All lines below containing "methyl" are to be listed.

•••

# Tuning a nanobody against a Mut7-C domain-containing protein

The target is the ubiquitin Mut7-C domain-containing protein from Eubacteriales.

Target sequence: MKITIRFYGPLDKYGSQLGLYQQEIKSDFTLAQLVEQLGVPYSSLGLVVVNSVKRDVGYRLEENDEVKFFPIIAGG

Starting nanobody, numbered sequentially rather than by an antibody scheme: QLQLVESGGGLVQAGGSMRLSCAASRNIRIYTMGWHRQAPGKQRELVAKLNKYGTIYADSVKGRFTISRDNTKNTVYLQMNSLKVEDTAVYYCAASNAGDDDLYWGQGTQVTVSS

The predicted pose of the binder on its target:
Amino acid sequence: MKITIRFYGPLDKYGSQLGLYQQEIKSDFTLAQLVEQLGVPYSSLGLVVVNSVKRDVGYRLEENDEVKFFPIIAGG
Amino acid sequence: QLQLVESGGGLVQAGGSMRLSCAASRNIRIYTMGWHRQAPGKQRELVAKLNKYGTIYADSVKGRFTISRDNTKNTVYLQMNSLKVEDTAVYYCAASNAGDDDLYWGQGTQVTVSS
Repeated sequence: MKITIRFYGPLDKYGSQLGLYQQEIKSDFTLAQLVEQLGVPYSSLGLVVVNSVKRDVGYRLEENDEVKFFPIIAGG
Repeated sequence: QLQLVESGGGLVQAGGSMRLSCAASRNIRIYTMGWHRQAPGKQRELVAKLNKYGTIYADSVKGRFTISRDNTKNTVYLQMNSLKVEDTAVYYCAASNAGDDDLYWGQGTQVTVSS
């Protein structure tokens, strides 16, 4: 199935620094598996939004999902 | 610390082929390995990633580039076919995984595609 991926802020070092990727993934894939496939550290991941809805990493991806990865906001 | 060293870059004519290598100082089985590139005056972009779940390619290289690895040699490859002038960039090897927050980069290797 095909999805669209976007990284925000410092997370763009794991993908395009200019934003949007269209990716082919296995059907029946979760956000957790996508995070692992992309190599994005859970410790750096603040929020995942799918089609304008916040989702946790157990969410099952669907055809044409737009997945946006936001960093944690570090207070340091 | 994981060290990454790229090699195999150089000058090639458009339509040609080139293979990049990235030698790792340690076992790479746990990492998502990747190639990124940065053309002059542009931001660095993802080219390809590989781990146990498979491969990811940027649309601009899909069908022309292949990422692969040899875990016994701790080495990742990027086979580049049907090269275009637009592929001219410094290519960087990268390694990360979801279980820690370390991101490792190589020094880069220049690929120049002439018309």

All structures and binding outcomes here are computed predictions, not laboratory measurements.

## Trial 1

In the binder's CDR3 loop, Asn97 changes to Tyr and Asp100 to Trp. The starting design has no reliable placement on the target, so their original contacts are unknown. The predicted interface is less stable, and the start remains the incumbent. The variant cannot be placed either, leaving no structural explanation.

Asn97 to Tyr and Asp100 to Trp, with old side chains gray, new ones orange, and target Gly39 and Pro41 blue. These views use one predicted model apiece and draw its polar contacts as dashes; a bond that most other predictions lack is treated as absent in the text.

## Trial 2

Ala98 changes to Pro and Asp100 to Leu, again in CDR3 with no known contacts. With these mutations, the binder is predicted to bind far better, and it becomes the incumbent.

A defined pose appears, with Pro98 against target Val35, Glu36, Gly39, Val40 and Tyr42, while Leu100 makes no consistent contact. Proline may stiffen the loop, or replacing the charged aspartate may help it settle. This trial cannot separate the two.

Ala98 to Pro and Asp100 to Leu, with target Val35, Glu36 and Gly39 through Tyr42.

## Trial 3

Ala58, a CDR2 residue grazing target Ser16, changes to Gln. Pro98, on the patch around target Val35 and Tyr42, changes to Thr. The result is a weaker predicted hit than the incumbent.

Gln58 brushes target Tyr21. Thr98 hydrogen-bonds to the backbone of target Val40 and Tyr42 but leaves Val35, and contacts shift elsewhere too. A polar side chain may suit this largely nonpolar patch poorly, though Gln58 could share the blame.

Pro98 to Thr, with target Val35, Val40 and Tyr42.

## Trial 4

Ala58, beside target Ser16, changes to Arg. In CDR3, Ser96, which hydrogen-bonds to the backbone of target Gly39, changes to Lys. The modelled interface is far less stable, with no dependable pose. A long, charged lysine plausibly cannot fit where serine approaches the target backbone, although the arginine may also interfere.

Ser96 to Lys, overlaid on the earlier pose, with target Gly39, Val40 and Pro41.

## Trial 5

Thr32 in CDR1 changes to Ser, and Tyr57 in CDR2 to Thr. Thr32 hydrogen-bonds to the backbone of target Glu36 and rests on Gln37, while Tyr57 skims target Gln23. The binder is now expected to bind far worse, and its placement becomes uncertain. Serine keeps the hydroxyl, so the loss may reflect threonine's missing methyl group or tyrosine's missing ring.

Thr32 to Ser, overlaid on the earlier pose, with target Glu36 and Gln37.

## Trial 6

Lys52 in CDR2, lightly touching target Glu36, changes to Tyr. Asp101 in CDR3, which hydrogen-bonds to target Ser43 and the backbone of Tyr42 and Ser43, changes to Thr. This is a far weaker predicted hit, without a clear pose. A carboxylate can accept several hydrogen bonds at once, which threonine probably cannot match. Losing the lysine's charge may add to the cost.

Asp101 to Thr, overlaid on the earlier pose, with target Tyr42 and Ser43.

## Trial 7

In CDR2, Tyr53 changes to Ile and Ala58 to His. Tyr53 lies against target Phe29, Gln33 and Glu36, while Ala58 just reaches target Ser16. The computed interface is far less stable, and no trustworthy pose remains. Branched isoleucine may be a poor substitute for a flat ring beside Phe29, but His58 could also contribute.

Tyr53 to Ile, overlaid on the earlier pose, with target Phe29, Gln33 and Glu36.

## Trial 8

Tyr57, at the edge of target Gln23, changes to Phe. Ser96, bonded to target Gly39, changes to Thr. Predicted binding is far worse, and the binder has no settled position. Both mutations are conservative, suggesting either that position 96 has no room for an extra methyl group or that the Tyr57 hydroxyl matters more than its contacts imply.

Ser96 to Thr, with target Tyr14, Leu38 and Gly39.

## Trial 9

•••

■ EXPECTED OUTPUT:
Thr32 in CDR1 changes to Ser, and Tyr57 in CDR2 to Thr. Thr32 hydrogen-bonds to the backbone of target Glu36 and rests on Gln37, while Tyr57 skims target Gln23. The binder is now expected to bind far worse, and its placement becomes uncertain. Serine keeps the hydroxyl, so the loss may reflect threonine's missing methyl group or tyrosine's missing ring.
Tyr57, at the edge of target Gln23, changes to Phe. Ser96, bonded to target Gly39, changes to Thr. Predicted binding is far worse, and the binder has no settled position. Both mutations are conservative, suggesting either that position 96 has no room for an extra methyl group or that the Tyr57 hydroxyl matters more than its contacts imply.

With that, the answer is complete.